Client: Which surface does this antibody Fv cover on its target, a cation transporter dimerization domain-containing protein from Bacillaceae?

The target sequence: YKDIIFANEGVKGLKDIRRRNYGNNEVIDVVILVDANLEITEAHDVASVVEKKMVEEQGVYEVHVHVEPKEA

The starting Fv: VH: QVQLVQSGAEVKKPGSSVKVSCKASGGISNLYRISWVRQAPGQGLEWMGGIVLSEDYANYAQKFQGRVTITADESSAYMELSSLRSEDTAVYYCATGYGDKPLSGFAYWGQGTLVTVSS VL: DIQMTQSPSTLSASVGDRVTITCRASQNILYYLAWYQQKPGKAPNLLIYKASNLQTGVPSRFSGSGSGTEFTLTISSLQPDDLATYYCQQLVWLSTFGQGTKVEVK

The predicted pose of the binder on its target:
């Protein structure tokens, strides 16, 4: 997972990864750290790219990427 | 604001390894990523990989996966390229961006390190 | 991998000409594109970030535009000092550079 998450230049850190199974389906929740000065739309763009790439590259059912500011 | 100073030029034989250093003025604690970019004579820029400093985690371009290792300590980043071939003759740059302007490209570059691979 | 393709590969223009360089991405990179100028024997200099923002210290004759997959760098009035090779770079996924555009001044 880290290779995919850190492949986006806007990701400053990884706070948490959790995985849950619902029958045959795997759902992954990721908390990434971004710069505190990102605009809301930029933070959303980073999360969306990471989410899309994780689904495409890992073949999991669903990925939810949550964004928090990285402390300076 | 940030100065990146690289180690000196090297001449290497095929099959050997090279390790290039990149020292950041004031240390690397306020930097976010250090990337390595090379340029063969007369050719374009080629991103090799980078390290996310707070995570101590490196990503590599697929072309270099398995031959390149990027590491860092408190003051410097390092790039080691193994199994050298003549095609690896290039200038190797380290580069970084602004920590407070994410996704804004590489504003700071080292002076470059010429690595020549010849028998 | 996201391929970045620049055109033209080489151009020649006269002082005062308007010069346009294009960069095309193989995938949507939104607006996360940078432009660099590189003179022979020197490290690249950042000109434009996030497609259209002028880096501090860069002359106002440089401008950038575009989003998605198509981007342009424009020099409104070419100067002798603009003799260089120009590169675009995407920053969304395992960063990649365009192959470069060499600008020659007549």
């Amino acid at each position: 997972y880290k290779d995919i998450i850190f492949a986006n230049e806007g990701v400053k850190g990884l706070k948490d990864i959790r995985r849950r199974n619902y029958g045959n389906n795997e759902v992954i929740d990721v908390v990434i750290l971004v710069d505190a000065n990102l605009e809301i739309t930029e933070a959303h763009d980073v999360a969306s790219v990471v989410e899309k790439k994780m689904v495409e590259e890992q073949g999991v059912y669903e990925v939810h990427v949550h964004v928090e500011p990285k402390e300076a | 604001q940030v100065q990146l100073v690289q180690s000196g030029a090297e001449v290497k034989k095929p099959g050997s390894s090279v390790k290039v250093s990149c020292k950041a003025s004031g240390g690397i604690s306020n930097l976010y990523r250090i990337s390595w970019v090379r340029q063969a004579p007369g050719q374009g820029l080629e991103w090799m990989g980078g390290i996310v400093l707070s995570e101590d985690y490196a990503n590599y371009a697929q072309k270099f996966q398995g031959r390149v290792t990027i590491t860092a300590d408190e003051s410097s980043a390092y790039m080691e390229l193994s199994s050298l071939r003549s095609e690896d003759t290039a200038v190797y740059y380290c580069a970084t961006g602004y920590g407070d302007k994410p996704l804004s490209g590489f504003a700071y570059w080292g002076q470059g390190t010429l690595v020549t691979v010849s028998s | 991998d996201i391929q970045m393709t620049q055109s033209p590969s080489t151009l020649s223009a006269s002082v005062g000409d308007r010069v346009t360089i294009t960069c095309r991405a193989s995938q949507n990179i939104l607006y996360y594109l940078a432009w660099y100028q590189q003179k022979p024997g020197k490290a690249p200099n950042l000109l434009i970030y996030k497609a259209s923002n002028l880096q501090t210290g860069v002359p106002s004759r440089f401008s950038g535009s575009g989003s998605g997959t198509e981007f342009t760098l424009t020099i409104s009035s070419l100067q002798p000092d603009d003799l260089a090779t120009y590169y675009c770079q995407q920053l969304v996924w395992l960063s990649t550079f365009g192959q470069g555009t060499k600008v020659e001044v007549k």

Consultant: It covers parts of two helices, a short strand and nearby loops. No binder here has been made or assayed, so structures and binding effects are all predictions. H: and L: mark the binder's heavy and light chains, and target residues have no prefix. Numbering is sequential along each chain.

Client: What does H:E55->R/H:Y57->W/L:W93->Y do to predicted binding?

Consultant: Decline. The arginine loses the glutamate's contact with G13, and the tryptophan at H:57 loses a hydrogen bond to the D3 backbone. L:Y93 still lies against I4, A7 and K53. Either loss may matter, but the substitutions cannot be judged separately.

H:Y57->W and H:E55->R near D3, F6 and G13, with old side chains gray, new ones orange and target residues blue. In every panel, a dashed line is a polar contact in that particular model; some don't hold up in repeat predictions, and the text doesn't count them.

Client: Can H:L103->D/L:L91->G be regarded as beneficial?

**What the exercise asks**
Extract the full listing above without altering anything.

**Written solution**
Client: Which surface does this antibody Fv cover on its target, a cation transporter dimerization domain-containing protein from Bacillaceae?

The target sequence: YKDIIFANEGVKGLKDIRRRNYGNNEVIDVVILVDANLEITEAHDVASVVEKKMVEEQGVYEVHVHVEPKEA

The starting Fv: VH: QVQLVQSGAEVKKPGSSVKVSCKASGGISNLYRISWVRQAPGQGLEWMGGIVLSEDYANYAQKFQGRVTITADESSAYMELSSLRSEDTAVYYCATGYGDKPLSGFAYWGQGTLVTVSS VL: DIQMTQSPSTLSASVGDRVTITCRASQNILYYLAWYQQKPGKAPNLLIYKASNLQTGVPSRFSGSGSGTEFTLTISSLQPDDLATYYCQQLVWLSTFGQGTKVEVK

The predicted pose of the binder on its target:
């Protein structure tokens, strides 16, 4: 997972990864750290790219990427 | 604001390894990523990989996966390229961006390190 | 991998000409594109970030535009000092550079 998450230049850190199974389906929740000065739309763009790439590259059912500011 | 100073030029034989250093003025604690970019004579820029400093985690371009290792300590980043071939003759740059302007490209570059691979 | 393709590969223009360089991405990179100028024997200099923002210290004759997959760098009035090779770079996924555009001044 880290290779995919850190492949986006806007990701400053990884706070948490959790995985849950619902029958045959795997759902992954990721908390990434971004710069505190990102605009809301930029933070959303980073999360969306990471989410899309994780689904495409890992073949999991669903990925939810949550964004928090990285402390300076 | 940030100065990146690289180690000196090297001449290497095929099959050997090279390790290039990149020292950041004031240390690397306020930097976010250090990337390595090379340029063969007369050719374009080629991103090799980078390290996310707070995570101590490196990503590599697929072309270099398995031959390149990027590491860092408190003051410097390092790039080691193994199994050298003549095609690896290039200038190797380290580069970084602004920590407070994410996704804004590489504003700071080292002076470059010429690595020549010849028998 | 996201391929970045620049055109033209080489151009020649006269002082005062308007010069346009294009960069095309193989995938949507939104607006996360940078432009660099590189003179022979020197490290690249950042000109434009996030497609259209002028880096501090860069002359106002440089401008950038575009989003998605198509981007342009424009020099409104070419100067002798603009003799260089120009590169675009995407920053969304395992960063990649365009192959470069060499600008020659007549």
């Amino acid at each position: 997972y880290k290779d995919i998450i850190f492949a986006n230049e806007g990701v400053k850190g990884l706070k948490d990864i959790r995985r849950r199974n619902y029958g045959n389906n795997e759902v992954i929740d990721v908390v990434i750290l971004v710069d505190a000065n990102l605009e809301i739309t930029e933070a959303h763009d980073v999360a969306s790219v990471v989410e899309k790439k994780m689904v495409e590259e890992q073949g999991v059912y669903e990925v939810h990427v949550h964004v928090e500011p990285k402390e300076a | 604001q940030v100065q990146l100073v690289q180690s000196g030029a090297e001449v290497k034989k095929p099959g050997s390894s090279v390790k290039v250093s990149c020292k950041a003025s004031g240390g690397i604690s306020n930097l976010y990523r250090i990337s390595w970019v090379r340029q063969a004579p007369g050719q374009g820029l080629e991103w090799m990989g980078g390290i996310v400093l707070s995570e101590d985690y490196a990503n590599y371009a697929q072309k270099f996966q398995g031959r390149v290792t990027i590491t860092a300590d408190e003051s410097s980043a390092y790039m080691e390229l193994s199994s050298l071939r003549s095609e690896d003759t290039a200038v190797y740059y380290c580069a970084t961006g602004y920590g407070d302007k994410p996704l804004s490209g590489f504003a700071y570059w080292g002076q470059g390190t010429l690595v020549t691979v010849s028998s | 991998d996201i391929q970045m393709t620049q055109s033209p590969s080489t151009l020649s223009a006269s002082v005062g000409d308007r010069v346009t360089i294009t960069c095309r991405a193989s995938q949507n990179i939104l607006y996360y594109l940078a432009w660099y100028q590189q003179k022979p024997g020197k490290a690249p200099n950042l000109l434009i970030y996030k497609a259209s923002n002028l880096q501090t210290g860069v002359p106002s004759r440089f401008s950038g535009s575009g989003s998605g997959t198509e981007f342009t760098l424009t020099i409104s009035s070419l100067q002798p000092d603009d003799l260089a090779t120009y590169y675009c770079q995407q920053l969304v996924w395992l960063s990649t550079f365009g192959q470069g555009t060499k600008v020659e001044v007549k």

Consultant: It covers parts of two helices, a short strand and nearby loops. No binder here has been made or assayed, so structures and binding effects are all predictions. H: and L: mark the binder's heavy and light chains, and target residues have no prefix. Numbering is sequential along each chain.

Client: What does H:E55->R/H:Y57->W/L:W93->Y do to predicted binding?

Consultant: Decline. The arginine loses the glutamate's contact with G13, and the tryptophan at H:57 loses a hydrogen bond to the D3 backbone. L:Y93 still lies against I4, A7 and K53. Either loss may matter, but the substitutions cannot be judged separately.

H:Y57->W and H:E55->R near D3, F6 and G13, with old side chains gray, new ones orange and target residues blue. In every panel, a dashed line is a polar contact in that particular model; some don't hold up in repeat predictions, and the text doesn't count them.

Client: Can H:L103->D/L:L91->G be regarded as beneficial?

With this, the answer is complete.